A onda de atentados contra agentes penitenciários já mudou a rotina dos funcionários das unidades prisionais em Bauru. Na mira do Primeiro Comando da Capitão (PCC), até a vida social da categoria foi prejudicada pelo medo. Em cinco dias três agentes e um carcereiro foram mortos. No total, foram oito ataques em cidades como São Paulo, Guarulhos, Itapecerica da Serra e Campinas.

“Eles estão evitando ir a bares movimentados. Também foram orientados a não transitar em locais ermos”, comenta Reinaldo Duarte Soriano, vice-presidente do Sindicato dos Agentes Penitenciários do Oeste Paulista (Sindicop). De acordo com o sindicalista, mais da metade dos 500 agentes que trabalham na cidade abriu mão dos uniformes. Eles têm medo até de circular com a roupa embalada em sacolas.

“Quem pode ir de carro (ao trabalho), evita o ônibus (de transporte coletivo da categoria). O objetivo é não andar em grupo. O alvo é fácil. Como eles viram que a reação foi forte (da Polícia Militar contra a primeira onda de ataques, iniciada dia 12 de maio), se voltaram contra o agente penitenciário, que não tem nem porte de arma”, comenta Soriano.

Soma-se a isso o número reduzido de coletes à prova de bala, disponíveis apenas aos agentes de escoltas e vigilância penitenciária. Normalmente, eles ficam nas torres das penitenciárias, mas na época dos primeiros ataques, parte deles fez plantão na entrada das instituições, a pedido da diretoria.

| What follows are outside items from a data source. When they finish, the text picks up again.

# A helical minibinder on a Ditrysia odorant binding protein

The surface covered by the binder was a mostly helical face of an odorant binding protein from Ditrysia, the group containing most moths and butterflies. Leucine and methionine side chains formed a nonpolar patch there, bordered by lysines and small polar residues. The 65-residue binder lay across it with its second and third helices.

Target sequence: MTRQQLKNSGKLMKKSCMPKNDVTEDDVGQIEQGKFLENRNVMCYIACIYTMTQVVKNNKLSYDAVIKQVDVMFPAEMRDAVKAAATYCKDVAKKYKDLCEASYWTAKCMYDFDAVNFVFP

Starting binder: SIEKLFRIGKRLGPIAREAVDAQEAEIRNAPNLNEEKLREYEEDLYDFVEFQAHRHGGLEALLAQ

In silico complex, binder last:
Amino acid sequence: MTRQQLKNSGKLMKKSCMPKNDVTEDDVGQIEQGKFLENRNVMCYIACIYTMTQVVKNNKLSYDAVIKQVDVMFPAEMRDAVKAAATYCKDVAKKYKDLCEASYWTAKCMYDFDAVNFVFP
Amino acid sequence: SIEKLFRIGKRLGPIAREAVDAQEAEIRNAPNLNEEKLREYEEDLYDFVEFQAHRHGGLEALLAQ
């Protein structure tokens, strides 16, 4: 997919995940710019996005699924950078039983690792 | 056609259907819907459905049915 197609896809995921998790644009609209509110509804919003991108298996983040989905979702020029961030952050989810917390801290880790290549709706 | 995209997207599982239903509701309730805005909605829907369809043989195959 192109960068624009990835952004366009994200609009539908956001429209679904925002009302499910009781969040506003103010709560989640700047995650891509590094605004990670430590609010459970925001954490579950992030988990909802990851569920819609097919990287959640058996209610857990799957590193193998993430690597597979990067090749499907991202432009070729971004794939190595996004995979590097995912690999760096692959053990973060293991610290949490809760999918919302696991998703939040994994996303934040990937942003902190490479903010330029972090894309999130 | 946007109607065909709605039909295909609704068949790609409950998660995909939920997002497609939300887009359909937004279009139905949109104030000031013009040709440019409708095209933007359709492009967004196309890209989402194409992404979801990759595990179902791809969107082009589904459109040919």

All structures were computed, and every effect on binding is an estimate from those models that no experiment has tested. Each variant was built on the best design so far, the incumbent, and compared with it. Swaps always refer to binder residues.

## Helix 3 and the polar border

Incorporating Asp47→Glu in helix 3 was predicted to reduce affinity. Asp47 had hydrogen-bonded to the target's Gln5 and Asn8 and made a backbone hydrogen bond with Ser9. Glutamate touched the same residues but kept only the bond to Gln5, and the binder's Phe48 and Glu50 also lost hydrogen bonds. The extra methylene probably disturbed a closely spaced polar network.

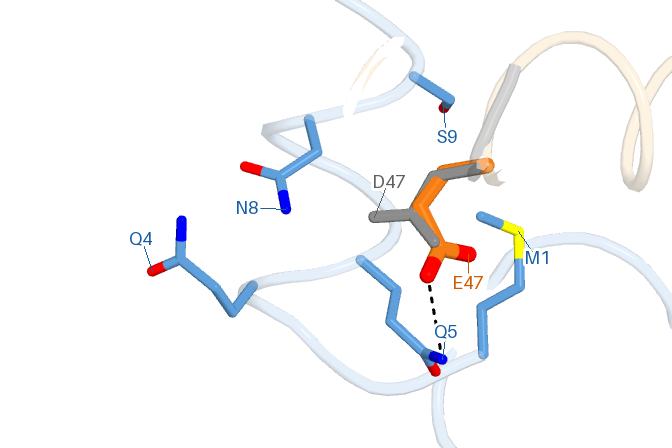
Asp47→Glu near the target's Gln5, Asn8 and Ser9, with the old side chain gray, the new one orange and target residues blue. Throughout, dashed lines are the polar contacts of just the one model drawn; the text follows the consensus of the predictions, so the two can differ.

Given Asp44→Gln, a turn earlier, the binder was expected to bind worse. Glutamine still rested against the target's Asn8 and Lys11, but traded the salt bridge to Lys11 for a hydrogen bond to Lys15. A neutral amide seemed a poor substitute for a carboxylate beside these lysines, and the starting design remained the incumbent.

Na ocasião, os ônibus foram escoltados, mas não em período integral. “O clima está tenso. Temos medo do que possa acontecer com nossa família. Não sabemos se estão nos esperando sair (de casa) para assassinar nossos filhos. Os atentados não vão parar por aí”, avalia.

Paralisação

Em virtude da morte dos companheiros, agentes penitenciários do Centro de Detenção Provisória (CDP) paralisaram a atividade, na quinta-feira passada, por duas horas. Em Bauru, o centro é reduto de presos do PCC, assim como o Instituto Penal Agrícola (IPA). Apesar disso, a paralisação foi desestimulada pelo sindicato.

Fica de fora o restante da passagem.